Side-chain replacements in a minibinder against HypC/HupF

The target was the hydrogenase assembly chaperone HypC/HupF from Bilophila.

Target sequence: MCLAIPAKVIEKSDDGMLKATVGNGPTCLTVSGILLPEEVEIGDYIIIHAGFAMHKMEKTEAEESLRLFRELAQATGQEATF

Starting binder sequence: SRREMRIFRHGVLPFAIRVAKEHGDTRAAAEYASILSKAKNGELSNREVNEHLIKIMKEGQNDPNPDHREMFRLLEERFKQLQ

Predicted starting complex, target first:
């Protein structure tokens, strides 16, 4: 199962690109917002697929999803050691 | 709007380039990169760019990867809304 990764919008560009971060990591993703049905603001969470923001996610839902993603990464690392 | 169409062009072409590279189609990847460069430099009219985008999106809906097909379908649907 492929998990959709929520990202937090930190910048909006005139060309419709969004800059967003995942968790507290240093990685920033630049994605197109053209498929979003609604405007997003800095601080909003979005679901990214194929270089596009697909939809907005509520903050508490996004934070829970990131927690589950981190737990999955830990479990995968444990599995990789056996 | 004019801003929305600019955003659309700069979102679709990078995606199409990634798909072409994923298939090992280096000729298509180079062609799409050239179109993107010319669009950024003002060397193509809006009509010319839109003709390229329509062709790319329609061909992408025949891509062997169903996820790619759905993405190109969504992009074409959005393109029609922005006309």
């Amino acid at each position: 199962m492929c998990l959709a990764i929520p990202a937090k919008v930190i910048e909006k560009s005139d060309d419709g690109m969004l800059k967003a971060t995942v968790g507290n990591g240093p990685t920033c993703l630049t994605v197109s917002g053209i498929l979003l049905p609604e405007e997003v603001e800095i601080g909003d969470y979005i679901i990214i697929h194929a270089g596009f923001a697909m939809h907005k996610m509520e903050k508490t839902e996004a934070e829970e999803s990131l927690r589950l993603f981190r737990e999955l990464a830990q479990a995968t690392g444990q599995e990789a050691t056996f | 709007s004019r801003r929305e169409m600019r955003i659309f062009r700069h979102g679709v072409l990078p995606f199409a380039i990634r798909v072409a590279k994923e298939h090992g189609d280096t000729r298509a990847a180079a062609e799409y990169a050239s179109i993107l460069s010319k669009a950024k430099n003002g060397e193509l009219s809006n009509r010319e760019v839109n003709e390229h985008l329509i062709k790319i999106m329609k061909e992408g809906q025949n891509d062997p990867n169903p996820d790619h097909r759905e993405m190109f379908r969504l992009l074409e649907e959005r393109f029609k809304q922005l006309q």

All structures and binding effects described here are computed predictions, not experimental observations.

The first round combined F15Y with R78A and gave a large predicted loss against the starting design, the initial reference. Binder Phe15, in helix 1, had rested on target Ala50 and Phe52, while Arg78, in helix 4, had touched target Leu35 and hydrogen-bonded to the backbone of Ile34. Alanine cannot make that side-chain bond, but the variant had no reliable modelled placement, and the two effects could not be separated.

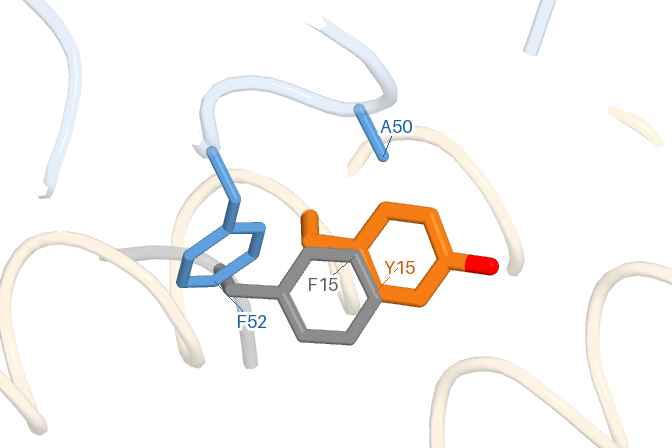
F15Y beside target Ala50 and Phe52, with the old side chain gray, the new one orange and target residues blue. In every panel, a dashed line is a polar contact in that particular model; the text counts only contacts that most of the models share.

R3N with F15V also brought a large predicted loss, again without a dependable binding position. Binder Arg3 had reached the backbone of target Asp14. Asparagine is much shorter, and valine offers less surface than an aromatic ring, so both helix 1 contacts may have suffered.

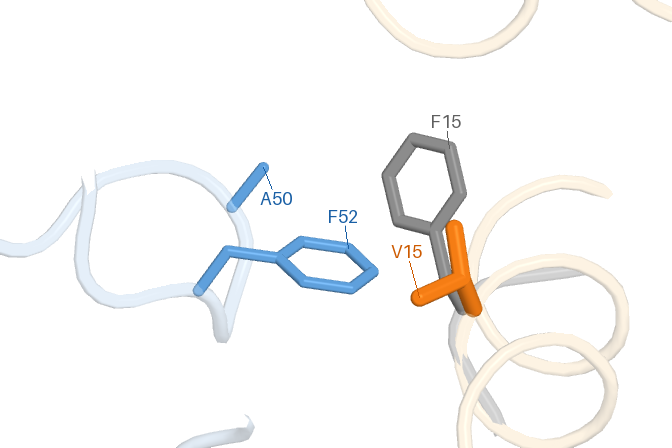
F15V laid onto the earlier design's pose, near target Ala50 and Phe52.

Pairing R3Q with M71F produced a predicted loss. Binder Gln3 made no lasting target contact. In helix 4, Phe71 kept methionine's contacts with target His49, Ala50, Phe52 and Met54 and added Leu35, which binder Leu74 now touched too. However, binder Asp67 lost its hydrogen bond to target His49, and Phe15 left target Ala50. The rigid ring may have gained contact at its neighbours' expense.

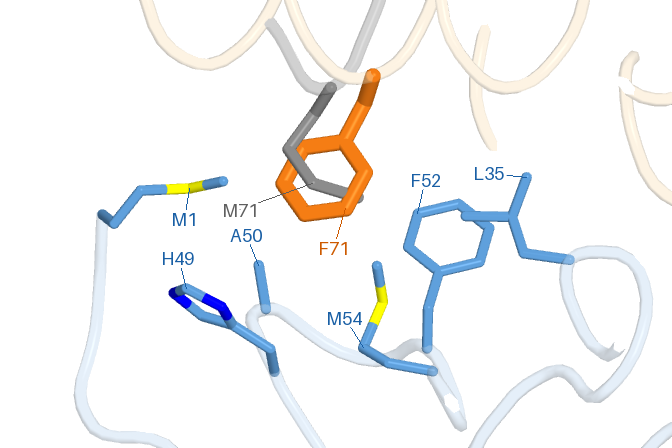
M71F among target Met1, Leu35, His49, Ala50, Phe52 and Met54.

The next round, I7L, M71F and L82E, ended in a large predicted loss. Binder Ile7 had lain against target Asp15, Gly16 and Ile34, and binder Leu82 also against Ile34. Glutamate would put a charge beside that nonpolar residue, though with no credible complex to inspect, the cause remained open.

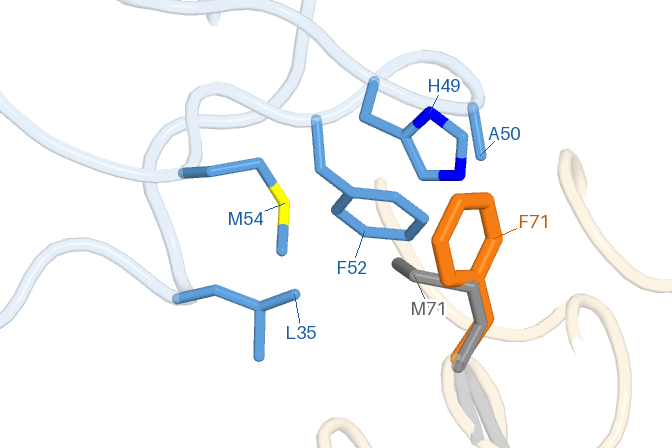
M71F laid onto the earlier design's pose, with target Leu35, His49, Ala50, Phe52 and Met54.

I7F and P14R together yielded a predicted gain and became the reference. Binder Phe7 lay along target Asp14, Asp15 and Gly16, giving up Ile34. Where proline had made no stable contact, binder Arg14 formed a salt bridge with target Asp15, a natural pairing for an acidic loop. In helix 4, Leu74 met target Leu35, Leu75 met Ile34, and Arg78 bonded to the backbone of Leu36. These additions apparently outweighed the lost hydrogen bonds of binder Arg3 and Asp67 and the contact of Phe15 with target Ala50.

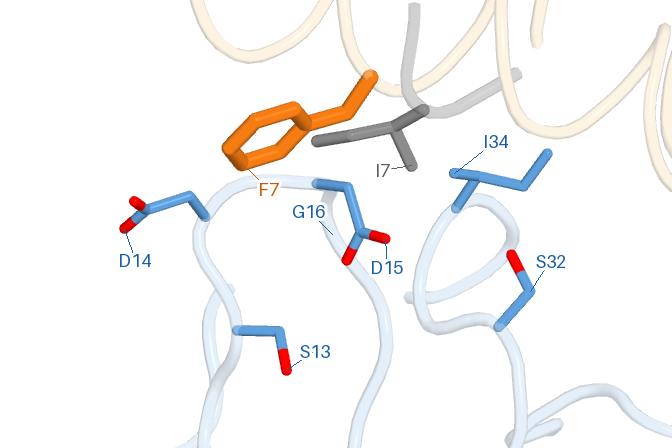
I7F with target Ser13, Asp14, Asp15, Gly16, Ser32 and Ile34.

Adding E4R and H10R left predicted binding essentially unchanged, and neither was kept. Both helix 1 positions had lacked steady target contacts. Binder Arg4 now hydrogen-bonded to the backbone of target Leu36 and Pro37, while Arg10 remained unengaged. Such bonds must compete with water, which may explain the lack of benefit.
= = = = = = =
**What to work on:** Each line above must be set down exactly, though no picture should be carried over.

**Result of the task:**
Side-chain replacements in a minibinder against HypC/HupF

The target was the hydrogenase assembly chaperone HypC/HupF from Bilophila.

Target sequence: MCLAIPAKVIEKSDDGMLKATVGNGPTCLTVSGILLPEEVEIGDYIIIHAGFAMHKMEKTEAEESLRLFRELAQATGQEATF

Starting binder sequence: SRREMRIFRHGVLPFAIRVAKEHGDTRAAAEYASILSKAKNGELSNREVNEHLIKIMKEGQNDPNPDHREMFRLLEERFKQLQ

Predicted starting complex, target first:
């Protein structure tokens, strides 16, 4: 199962690109917002697929999803050691 | 709007380039990169760019990867809304 990764919008560009971060990591993703049905603001969470923001996610839902993603990464690392 | 169409062009072409590279189609990847460069430099009219985008999106809906097909379908649907 492929998990959709929520990202937090930190910048909006005139060309419709969004800059967003995942968790507290240093990685920033630049994605197109053209498929979003609604405007997003800095601080909003979005679901990214194929270089596009697909939809907005509520903050508490996004934070829970990131927690589950981190737990999955830990479990995968444990599995990789056996 | 004019801003929305600019955003659309700069979102679709990078995606199409990634798909072409994923298939090992280096000729298509180079062609799409050239179109993107010319669009950024003002060397193509809006009509010319839109003709390229329509062709790319329609061909992408025949891509062997169903996820790619759905993405190109969504992009074409959005393109029609922005006309």
């Amino acid at each position: 199962m492929c998990l959709a990764i929520p990202a937090k919008v930190i910048e909006k560009s005139d060309d419709g690109m969004l800059k967003a971060t995942v968790g507290n990591g240093p990685t920033c993703l630049t994605v197109s917002g053209i498929l979003l049905p609604e405007e997003v603001e800095i601080g909003d969470y979005i679901i990214i697929h194929a270089g596009f923001a697909m939809h907005k996610m509520e903050k508490t839902e996004a934070e829970e999803s990131l927690r589950l993603f981190r737990e999955l990464a830990q479990a995968t690392g444990q599995e990789a050691t056996f | 709007s004019r801003r929305e169409m600019r955003i659309f062009r700069h979102g679709v072409l990078p995606f199409a380039i990634r798909v072409a590279k994923e298939h090992g189609d280096t000729r298509a990847a180079a062609e799409y990169a050239s179109i993107l460069s010319k669009a950024k430099n003002g060397e193509l009219s809006n009509r010319e760019v839109n003709e390229h985008l329509i062709k790319i999106m329609k061909e992408g809906q025949n891509d062997p990867n169903p996820d790619h097909r759905e993405m190109f379908r969504l992009l074409e649907e959005r393109f029609k809304q922005l006309q």

All structures and binding effects described here are computed predictions, not experimental observations.

The first round combined F15Y with R78A and gave a large predicted loss against the starting design, the initial reference. Binder Phe15, in helix 1, had rested on target Ala50 and Phe52, while Arg78, in helix 4, had touched target Leu35 and hydrogen-bonded to the backbone of Ile34. Alanine cannot make that side-chain bond, but the variant had no reliable modelled placement, and the two effects could not be separated.

F15Y beside target Ala50 and Phe52, with the old side chain gray, the new one orange and target residues blue. In every panel, a dashed line is a polar contact in that particular model; the text counts only contacts that most of the models share.

R3N with F15V also brought a large predicted loss, again without a dependable binding position. Binder Arg3 had reached the backbone of target Asp14. Asparagine is much shorter, and valine offers less surface than an aromatic ring, so both helix 1 contacts may have suffered.

F15V laid onto the earlier design's pose, near target Ala50 and Phe52.

Pairing R3Q with M71F produced a predicted loss. Binder Gln3 made no lasting target contact. In helix 4, Phe71 kept methionine's contacts with target His49, Ala50, Phe52 and Met54 and added Leu35, which binder Leu74 now touched too. However, binder Asp67 lost its hydrogen bond to target His49, and Phe15 left target Ala50. The rigid ring may have gained contact at its neighbours' expense.

M71F among target Met1, Leu35, His49, Ala50, Phe52 and Met54.

The next round, I7L, M71F and L82E, ended in a large predicted loss. Binder Ile7 had lain against target Asp15, Gly16 and Ile34, and binder Leu82 also against Ile34. Glutamate would put a charge beside that nonpolar residue, though with no credible complex to inspect, the cause remained open.

M71F laid onto the earlier design's pose, with target Leu35, His49, Ala50, Phe52 and Met54.

I7F and P14R together yielded a predicted gain and became the reference. Binder Phe7 lay along target Asp14, Asp15 and Gly16, giving up Ile34. Where proline had made no stable contact, binder Arg14 formed a salt bridge with target Asp15, a natural pairing for an acidic loop. In helix 4, Leu74 met target Leu35, Leu75 met Ile34, and Arg78 bonded to the backbone of Leu36. These additions apparently outweighed the lost hydrogen bonds of binder Arg3 and Asp67 and the contact of Phe15 with target Ala50.

I7F with target Ser13, Asp14, Asp15, Gly16, Ser32 and Ile34.

Adding E4R and H10R left predicted binding essentially unchanged, and neither was kept. Both helix 1 positions had lacked steady target contacts. Binder Arg4 now hydrogen-bonded to the backbone of target Leu36 and Pro37, while Arg10 remained unengaged. Such bonds must compete with water, which may explain the lack of benefit.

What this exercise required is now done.